Instructions for the task:
Search the entries for the word "acid" and pull out each line that has it.

The data START

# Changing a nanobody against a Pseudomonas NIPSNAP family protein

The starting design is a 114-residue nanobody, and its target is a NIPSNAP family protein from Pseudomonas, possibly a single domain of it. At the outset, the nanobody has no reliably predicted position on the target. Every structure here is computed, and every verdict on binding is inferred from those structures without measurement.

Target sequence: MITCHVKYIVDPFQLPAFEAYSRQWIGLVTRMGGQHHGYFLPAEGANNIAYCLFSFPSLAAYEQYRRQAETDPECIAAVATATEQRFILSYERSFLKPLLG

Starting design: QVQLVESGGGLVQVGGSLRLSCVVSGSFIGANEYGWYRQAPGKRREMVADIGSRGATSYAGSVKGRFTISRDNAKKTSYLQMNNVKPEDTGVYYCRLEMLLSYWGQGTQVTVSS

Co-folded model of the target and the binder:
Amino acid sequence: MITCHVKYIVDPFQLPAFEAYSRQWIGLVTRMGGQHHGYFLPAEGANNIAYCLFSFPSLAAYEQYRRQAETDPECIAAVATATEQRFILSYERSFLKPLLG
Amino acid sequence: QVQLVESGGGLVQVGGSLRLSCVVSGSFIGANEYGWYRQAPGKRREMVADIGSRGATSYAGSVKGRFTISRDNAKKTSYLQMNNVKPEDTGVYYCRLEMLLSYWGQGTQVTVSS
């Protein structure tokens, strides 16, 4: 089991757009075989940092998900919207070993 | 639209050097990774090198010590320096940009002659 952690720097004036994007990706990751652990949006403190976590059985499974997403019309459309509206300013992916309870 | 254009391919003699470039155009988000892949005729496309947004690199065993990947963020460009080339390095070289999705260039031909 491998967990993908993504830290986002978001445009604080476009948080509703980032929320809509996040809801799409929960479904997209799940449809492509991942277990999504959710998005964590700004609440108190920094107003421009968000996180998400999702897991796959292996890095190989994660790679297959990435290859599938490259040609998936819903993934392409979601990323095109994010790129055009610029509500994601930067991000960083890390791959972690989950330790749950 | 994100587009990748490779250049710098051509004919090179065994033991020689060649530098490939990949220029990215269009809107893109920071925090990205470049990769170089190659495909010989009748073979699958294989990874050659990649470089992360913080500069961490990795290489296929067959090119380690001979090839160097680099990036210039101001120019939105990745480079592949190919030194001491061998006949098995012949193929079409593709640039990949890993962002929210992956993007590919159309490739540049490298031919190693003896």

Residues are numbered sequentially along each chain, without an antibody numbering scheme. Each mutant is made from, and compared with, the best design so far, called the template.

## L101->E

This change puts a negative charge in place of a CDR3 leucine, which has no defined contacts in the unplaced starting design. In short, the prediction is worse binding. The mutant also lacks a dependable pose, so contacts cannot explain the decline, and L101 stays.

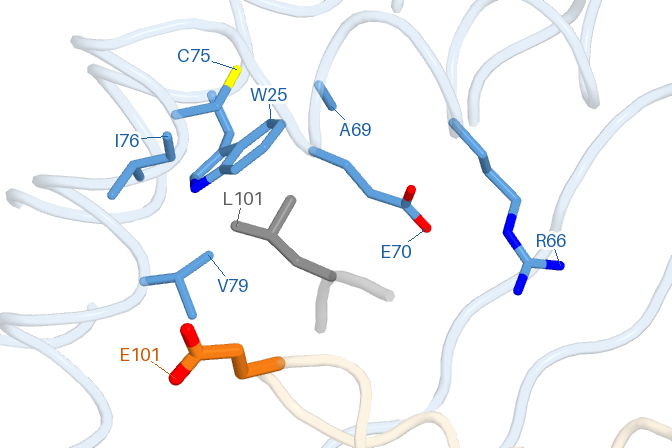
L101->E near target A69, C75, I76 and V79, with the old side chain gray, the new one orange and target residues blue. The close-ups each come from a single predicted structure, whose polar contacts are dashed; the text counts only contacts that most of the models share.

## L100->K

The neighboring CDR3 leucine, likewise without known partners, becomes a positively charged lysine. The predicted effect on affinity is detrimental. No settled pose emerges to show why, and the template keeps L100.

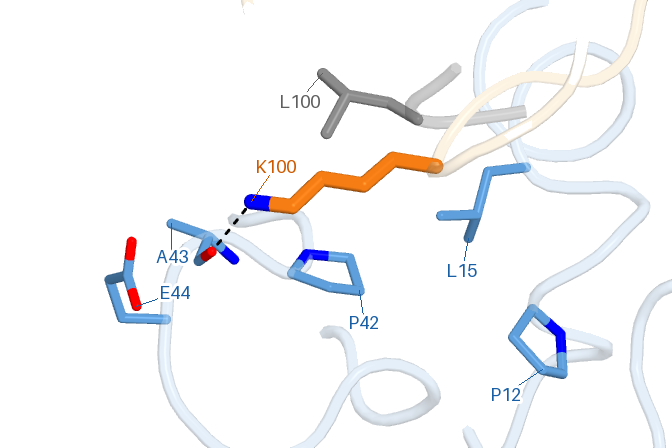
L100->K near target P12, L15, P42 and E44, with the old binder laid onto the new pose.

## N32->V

The data END

Response area:
Amino acid sequence: MITCHVKYIVDPFQLPAFEAYSRQWIGLVTRMGGQHHGYFLPAEGANNIAYCLFSFPSLAAYEQYRRQAETDPECIAAVATATEQRFILSYERSFLKPLLG
Amino acid sequence: QVQLVESGGGLVQVGGSLRLSCVVSGSFIGANEYGWYRQAPGKRREMVADIGSRGATSYAGSVKGRFTISRDNAKKTSYLQMNNVKPEDTGVYYCRLEMLLSYWGQGTQVTVSS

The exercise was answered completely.